Ambulance services are under strain in various areas of Ontario, including Waterloo region, Hamilton and Toronto, according to a member of the Ontario Association of Paramedic Chiefs. (Kate Bueckert/CBC)

Longer offload times, shortages in staff and overwhelmed hospitals due to Omicron are all contributing factors to a spike in code red instances in Ontario's Waterloo region — meaning there are no ambulances available to respond to emergency calls.

Robert Crossan, the region's paramedic services deputy chief, said there were 11 code red instances in December, more than double the number recorded the previous month. Some may last a few minutes, others can delay an ambulance up to half an hour. 

"To have six to seven crews at each hospital on offload at the same time is not unusual [now]. And that's two-thirds of our vehicles that are on the roads at that time," he said.

The ambulance crew doesn't leave until the hospital has assumed responsibility for the patient. 

"The hospital system, when we run out of qualified staff to make sure that there's enough beds open and everything starts to back up in the emergency department, we're at the end of that," he explained.

A call would normally take ambulance crews approximately an hour when there are no offload delays, as they move through the process from initial dispatch to case clearance after delivering a patient. But Crossan said that is now taking several hours, noting two cases in early January when one took eight and another took 11.5 hours.

"When there is no place to put those patients, we're the ones standing in the hallway for four hours."

Hospitals face 'unprecedented level of pressure'

Grand River Hospital put out a call for community support Thursday as hospitals face "an unprecedented level of pressure."
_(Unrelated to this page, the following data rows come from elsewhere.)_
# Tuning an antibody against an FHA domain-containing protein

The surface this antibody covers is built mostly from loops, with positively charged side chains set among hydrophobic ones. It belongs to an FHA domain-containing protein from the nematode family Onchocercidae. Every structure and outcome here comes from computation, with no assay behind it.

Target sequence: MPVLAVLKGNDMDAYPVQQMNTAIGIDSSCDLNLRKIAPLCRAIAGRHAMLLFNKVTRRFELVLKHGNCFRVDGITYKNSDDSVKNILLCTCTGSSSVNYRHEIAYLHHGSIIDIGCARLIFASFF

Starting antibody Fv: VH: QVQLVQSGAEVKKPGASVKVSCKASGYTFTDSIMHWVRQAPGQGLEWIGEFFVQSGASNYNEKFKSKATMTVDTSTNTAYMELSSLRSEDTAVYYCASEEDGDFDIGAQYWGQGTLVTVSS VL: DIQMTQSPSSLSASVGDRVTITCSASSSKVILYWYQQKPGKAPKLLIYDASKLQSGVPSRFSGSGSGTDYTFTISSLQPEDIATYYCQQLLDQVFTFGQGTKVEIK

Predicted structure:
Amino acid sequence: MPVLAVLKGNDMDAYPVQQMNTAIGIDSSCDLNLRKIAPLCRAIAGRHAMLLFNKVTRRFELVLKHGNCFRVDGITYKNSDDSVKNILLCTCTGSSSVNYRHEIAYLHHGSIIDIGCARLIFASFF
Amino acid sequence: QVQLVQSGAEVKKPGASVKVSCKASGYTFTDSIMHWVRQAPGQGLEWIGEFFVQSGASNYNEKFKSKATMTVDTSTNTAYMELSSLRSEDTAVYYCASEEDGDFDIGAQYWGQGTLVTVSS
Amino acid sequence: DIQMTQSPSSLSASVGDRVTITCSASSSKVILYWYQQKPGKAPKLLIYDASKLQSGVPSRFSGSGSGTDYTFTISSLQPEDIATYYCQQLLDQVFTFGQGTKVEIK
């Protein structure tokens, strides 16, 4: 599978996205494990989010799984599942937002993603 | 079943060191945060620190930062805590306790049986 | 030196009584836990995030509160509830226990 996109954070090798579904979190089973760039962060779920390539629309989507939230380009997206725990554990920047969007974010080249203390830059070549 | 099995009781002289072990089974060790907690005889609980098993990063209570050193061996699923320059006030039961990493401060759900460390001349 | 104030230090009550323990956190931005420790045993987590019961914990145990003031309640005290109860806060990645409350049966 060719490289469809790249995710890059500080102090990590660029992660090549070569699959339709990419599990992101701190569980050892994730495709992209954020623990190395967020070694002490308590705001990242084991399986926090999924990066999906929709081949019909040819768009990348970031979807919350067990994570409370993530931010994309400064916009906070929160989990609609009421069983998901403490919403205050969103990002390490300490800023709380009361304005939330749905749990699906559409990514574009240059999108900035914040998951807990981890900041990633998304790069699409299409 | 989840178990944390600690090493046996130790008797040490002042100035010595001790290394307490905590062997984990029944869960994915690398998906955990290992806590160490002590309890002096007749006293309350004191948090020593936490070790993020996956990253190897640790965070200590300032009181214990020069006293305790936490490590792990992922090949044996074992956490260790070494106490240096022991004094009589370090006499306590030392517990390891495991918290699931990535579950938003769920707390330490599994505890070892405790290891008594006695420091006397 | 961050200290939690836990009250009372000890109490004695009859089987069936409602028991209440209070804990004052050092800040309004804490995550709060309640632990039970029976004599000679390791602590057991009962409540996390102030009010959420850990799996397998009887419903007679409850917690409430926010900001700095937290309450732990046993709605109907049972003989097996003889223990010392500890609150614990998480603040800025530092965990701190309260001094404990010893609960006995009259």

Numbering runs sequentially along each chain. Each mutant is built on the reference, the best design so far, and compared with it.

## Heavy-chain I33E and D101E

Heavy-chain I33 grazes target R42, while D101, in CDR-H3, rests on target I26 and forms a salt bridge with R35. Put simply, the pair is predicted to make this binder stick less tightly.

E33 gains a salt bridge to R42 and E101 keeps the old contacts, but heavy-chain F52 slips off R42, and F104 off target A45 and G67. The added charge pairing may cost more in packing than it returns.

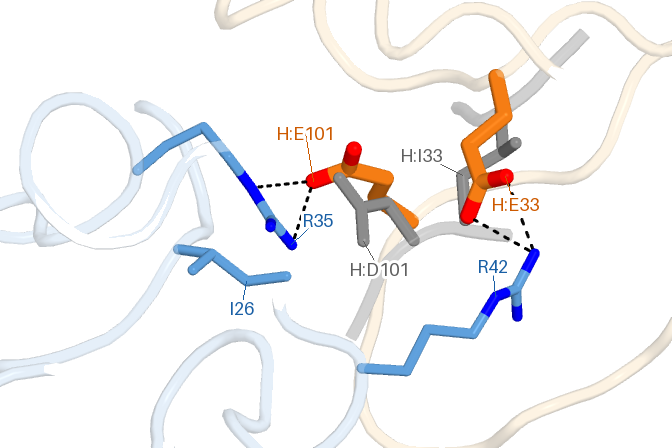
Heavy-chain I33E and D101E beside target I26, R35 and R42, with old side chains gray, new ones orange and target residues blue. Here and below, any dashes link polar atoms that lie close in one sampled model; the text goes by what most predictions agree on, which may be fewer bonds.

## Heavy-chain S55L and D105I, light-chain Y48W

As of Thursday morning, the hospital's occupancy dashboard showed 11 patients were waiting on a stretcher in the emergency department to be admitted to an inpatient unit. Friday afternoon that had fallen slightly to nine people.

"Looking at the 660 beds across GRH's K-W and Freeport Campuses, there is only one available bed, which means there no place for these patients to go," a release from the hospital read.
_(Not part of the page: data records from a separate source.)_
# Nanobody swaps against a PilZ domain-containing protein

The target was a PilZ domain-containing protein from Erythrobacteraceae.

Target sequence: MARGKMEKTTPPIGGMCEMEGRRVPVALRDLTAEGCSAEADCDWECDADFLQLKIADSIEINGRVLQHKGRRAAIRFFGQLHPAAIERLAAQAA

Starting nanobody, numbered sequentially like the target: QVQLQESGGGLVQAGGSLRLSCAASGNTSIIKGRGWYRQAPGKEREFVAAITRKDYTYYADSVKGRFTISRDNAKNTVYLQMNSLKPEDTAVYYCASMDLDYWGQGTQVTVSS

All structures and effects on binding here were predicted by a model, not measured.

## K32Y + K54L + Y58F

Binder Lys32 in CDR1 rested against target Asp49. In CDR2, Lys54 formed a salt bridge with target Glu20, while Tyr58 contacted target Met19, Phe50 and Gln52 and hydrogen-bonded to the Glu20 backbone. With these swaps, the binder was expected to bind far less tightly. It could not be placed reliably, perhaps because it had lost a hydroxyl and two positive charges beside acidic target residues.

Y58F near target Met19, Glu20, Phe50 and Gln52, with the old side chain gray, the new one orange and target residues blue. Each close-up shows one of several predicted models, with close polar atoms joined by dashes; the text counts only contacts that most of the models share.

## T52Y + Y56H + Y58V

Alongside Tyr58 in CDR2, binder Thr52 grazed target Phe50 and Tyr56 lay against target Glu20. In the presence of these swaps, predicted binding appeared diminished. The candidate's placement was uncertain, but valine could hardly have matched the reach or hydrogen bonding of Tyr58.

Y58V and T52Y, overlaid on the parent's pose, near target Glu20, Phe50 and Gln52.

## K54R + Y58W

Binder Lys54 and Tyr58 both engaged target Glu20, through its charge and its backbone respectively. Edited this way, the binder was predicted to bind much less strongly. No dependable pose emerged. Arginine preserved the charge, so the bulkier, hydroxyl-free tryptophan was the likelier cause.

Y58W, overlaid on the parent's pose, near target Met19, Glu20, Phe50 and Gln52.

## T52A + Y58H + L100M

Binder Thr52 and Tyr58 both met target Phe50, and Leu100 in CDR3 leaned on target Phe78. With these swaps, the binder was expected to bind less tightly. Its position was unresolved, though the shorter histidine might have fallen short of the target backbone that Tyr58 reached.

Hospital president and chief executive officer Ron Gagnon said, "We are now at the point where we may need to start transferring patients out of our hospital for care, and it's a point we never wanted to reach.
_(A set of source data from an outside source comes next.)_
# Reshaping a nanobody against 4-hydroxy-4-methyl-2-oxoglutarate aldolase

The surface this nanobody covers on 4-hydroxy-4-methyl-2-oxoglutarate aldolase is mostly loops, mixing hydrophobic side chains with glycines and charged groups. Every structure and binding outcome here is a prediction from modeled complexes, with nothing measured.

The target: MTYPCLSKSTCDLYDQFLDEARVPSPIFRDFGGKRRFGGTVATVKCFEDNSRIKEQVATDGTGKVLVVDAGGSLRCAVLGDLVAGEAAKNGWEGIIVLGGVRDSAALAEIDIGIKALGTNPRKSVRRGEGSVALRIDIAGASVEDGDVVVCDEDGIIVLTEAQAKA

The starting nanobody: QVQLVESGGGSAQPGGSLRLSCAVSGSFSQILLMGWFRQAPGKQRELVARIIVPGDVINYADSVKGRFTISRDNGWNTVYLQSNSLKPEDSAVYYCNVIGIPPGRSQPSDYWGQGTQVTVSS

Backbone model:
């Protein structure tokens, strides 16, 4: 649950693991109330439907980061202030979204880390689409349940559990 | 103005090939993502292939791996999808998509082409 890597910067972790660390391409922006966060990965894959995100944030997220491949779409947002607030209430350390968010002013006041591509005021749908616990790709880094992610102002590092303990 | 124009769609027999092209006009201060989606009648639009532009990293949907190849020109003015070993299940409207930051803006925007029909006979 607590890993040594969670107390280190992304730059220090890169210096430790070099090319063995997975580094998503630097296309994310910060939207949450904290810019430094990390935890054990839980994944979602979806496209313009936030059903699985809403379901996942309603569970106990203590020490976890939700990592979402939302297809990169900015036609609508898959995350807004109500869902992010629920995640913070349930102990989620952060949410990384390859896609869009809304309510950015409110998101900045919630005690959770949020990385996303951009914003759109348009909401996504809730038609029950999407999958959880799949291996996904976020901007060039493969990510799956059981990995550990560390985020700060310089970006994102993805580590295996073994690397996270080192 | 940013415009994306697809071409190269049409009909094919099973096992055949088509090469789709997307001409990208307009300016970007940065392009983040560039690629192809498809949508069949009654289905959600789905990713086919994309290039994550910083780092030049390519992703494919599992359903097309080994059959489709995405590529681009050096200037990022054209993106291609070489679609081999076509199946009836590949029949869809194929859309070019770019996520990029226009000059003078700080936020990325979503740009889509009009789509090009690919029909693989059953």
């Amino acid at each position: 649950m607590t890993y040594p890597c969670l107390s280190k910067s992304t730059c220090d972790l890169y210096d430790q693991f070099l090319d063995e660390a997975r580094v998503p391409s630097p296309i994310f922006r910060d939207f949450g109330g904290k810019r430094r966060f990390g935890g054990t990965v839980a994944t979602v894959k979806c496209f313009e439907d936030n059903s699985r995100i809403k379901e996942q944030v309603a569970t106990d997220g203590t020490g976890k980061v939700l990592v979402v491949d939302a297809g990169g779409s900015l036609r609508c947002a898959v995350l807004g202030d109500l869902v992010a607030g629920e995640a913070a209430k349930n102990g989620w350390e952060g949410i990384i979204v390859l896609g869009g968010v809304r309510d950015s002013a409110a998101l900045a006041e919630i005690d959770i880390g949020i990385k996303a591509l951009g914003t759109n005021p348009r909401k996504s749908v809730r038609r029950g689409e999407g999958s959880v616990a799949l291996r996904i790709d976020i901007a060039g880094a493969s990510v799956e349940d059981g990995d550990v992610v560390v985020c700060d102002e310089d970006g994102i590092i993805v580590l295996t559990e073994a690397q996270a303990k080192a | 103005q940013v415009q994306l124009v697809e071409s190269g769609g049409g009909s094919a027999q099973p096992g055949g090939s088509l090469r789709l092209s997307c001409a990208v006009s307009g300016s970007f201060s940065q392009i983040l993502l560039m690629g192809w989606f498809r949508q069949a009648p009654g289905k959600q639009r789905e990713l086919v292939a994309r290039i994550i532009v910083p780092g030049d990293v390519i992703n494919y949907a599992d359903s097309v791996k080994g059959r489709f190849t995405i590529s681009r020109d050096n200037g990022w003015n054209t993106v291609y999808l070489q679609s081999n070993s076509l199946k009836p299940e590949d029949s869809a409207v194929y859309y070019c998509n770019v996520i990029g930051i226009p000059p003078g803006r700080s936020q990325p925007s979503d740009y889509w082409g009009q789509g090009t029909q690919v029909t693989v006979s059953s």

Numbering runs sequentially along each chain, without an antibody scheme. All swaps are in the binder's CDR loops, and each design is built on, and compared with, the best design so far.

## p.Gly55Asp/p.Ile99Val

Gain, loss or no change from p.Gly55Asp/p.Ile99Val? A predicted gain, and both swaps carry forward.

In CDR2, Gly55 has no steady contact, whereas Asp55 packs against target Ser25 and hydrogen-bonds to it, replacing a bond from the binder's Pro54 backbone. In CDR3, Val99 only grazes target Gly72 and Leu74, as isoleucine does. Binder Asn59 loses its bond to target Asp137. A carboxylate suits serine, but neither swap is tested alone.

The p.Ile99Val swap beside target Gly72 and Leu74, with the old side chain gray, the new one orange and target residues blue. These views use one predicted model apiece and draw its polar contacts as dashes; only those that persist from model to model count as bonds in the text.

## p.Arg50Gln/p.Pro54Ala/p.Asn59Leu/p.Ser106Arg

"We also know that this is not an easy or ready fix, as many hospitals in the region and across the province are in the same situation."

Paramedic services are also dealing with a record call volume, Crossan said.

Normally, about 900 to 1,000 calls come in per week, he said. Lately, paramedics have been dealing with 1,100 to 1,200 calls. Crossan points to the Omicron variant for the influx in calls.

"We're in the middle of a pandemic and people are calling with COVID symptoms on top of everything else we would normally deal with," he said.

"When you add all that up, it equals more calls and those calls we hope would take an hour or an hour and fifteen minutes are taking us four, five, six hours."

More ambulances not the solution

The issue of staff shortages, overwhelmed hospitals and longer offload times are not unique to Waterloo region, with neighbouring jurisdictions of Hamilton and Toronto also dealing with similar situations, said Crossan, also a member of the Ontario Association of Paramedic Chiefs.

He said solving the issue of code red is complex, as it involves the entire emergency response sector, and simply adding more ambulances and paramedics won't solve the problem.

"The big picture of what is going to change code red for every service, for every municipality, is a major investment from the province in ensuring that we have enough hospital infrastructure to handle it," he said.

That would allow for more hospital staff to be hired, more equipment to be on site that would then allow for shorter patient offload times. 

Crossan said the association works with the province in advocating for paramedic services and also regularly meets with hospital staff to find solutions.

"When you're at 110 per cent of your beds occupied, and people are in hallways and there is nowhere else to put people, we can't expect [hospitals] to continue to take more and more patients without the whole system being overhauled."